We developed a Bayes Hierarchical model, DisHet, for dissection of heterogeneous bulk tumors, to evaluate the tumor microenvironment in renal cell carcinoma (RCC). DisHet was used to separate the normal, tumor, and immune/stromal components from RNA-sequencing (RNA-seq) data. DisHet analyses uncovered 610 genes not previously linked to the RCC tumor microenvironment and showed that half of the previously designated immune signature genes are not expressed in the RCC tumor microenvironment. These RCC-specific immune signature genes defined by DisHet analyses were termed eTME. Together with data from The Cancer Genome Atlas, the DisHet and eTME analyses characterized a highly-inflamed RCC subtype (termed IS) that exhibited enrichment of regulatory T cells, natural killer cells, Th1 cells, neutrophils, macrophages, B cells, and CD8+ T cells. The IS subtype was associated with aggressive disease, including BAP1-deficient clear-cell RCC and type 2 papillary tumors, and predicted poor survival in patients with RCC. These findings provide a missing link between tumor cells, the tumor microenvironment, and systemic factors.
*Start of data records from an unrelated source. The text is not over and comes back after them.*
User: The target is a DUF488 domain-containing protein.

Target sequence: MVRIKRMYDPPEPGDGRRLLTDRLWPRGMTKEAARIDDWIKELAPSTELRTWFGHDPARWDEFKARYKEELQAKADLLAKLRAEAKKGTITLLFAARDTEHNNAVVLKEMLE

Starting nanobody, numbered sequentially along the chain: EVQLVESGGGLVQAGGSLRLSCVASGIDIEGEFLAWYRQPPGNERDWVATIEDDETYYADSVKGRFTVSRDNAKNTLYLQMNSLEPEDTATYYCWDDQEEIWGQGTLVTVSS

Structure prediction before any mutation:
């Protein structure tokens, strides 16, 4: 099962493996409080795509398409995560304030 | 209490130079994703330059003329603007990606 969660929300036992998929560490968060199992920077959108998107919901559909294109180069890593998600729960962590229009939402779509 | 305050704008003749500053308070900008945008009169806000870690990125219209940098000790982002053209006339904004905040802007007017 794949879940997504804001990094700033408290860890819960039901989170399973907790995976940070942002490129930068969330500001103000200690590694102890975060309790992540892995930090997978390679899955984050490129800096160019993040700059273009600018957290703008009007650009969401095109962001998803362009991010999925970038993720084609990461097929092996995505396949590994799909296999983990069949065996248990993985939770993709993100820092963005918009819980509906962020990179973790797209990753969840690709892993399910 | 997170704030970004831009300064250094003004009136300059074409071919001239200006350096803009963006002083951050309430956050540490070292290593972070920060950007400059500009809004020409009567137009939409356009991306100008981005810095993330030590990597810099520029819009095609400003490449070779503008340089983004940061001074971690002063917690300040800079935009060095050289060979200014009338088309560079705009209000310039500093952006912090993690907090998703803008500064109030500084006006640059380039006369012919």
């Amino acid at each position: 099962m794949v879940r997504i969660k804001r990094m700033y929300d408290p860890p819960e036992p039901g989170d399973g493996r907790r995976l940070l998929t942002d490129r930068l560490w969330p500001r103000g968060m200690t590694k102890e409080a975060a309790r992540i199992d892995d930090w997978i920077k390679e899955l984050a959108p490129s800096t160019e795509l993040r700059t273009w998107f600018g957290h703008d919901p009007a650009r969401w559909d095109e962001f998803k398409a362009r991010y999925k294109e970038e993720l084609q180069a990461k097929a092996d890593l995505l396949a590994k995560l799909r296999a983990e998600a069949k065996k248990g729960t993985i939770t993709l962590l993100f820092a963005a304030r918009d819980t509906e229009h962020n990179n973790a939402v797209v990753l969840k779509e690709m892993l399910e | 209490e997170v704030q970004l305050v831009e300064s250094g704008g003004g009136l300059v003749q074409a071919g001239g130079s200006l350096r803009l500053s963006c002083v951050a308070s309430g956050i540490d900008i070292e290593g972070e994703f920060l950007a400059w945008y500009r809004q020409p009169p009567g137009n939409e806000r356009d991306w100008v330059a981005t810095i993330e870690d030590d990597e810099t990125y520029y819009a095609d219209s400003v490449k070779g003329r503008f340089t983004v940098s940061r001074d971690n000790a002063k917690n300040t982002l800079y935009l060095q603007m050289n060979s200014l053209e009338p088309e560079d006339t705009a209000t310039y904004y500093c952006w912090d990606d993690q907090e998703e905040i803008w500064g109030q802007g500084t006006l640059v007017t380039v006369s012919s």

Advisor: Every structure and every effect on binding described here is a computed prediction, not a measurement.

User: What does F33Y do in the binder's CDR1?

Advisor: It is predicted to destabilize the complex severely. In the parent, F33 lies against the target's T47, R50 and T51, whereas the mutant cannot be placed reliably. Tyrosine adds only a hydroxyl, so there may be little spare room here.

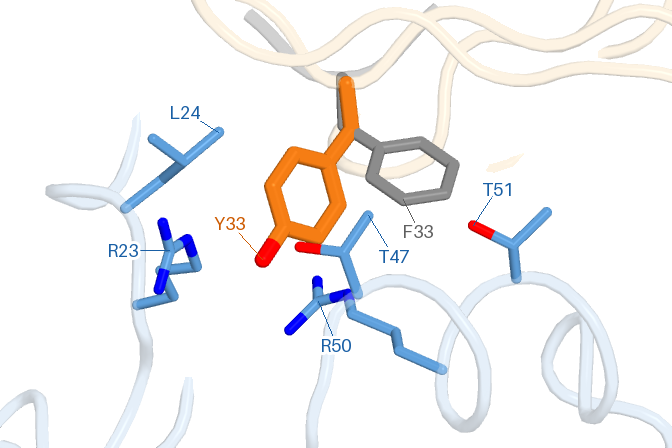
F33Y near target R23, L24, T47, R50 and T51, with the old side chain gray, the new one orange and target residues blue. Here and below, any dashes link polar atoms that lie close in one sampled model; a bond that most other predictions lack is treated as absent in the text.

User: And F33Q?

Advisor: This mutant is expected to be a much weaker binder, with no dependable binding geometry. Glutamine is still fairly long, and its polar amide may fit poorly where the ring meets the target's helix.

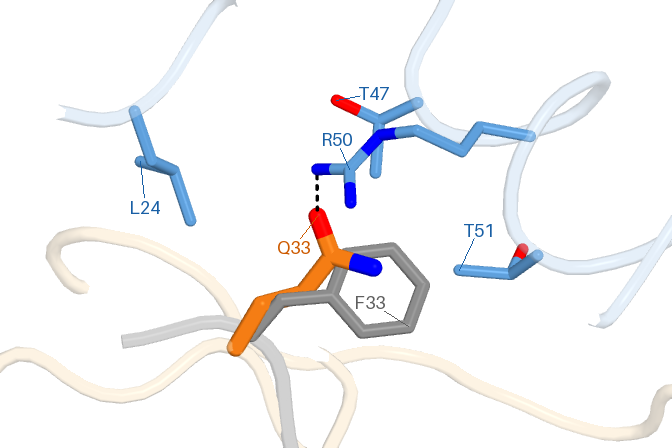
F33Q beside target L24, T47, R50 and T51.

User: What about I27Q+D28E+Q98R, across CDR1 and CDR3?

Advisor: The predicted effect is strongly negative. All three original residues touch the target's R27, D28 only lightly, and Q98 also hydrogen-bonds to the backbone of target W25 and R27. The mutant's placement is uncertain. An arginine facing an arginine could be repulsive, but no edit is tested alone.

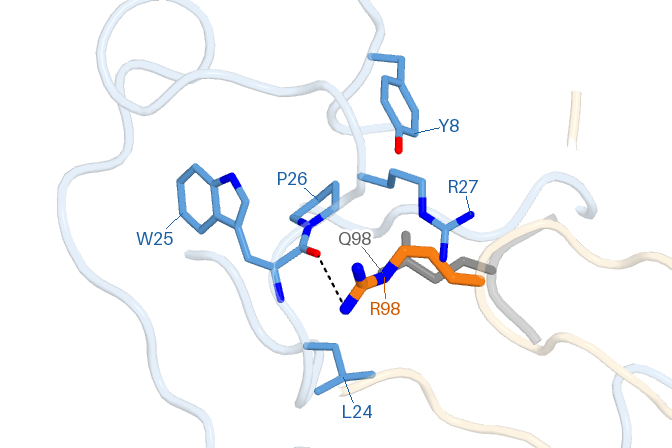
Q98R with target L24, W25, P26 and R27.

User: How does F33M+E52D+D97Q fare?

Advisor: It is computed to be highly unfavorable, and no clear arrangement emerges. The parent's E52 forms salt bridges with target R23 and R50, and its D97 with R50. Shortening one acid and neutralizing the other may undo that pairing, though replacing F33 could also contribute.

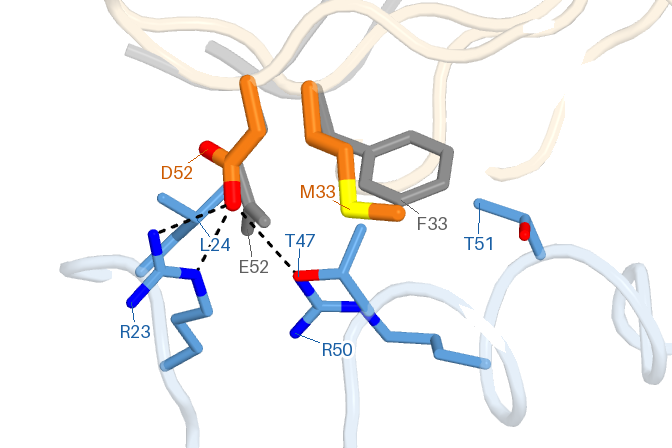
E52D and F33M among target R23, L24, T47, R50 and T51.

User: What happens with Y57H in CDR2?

We developed SCINA, a semi-supervised cell type assignment tool for single cell RNA-Seq and CyTOF/FACs data. One feature that distinguishes SCINA from previously used approaches is the consideration of prior knowledge as a form of supervision. The prior knowledge is denoted by a list of signature genes for each type of cell. SCINA searches for a segregation of the pool of profiled cells such that each type of assigned cells highly expresses the signature genes specified by the researcher. The subset of cells that do not highly express any of the signature genes will be designated as cells of unknown type. SCINA is also general and can be applied on other data of similar format, such as patient bulk RNA-Seq data. In our validation datasets, SCINA demonstrated superior performance to unsupervised approaches such as t-SNE and K-means clustering. Overall, SCINA, representing a “signature-to-category” approach, addresses a critical research need that has been previously neglected. Nevertheless, it is also synergistic with traditional unsupervised “category-to-signature” approaches.
Lack of responsiveness to checkpoint inhibitors is a central problem in the modern era of cancer immunotherapy. Tumor neoantigens are critical mediators of immunotherapy treatment efficacy. Current studies of neoantigens almost entirely focus on total neoantigen load, which has been linked with treatment response and prognosis only in some studies, but not others. We developed state-of-the-art bioinformatics pipelines to detect neoantigens from patient tumors with a high level of sensitivity. Then we developed a novel modeling strategy, CSiN, of the neoantigen data profiled by our pipelines to characterize the degree of concentration of immunogenic neoantigens in truncal mutations, based on a derivation of the Cauchy-Schwarz inequality. By exploiting the clinical responses in 501 immunotherapy-treated patients and the overall survival of 1,978 patients, we showed that CSiN scores predict treatment response to checkpoint inhibitors and prognosis.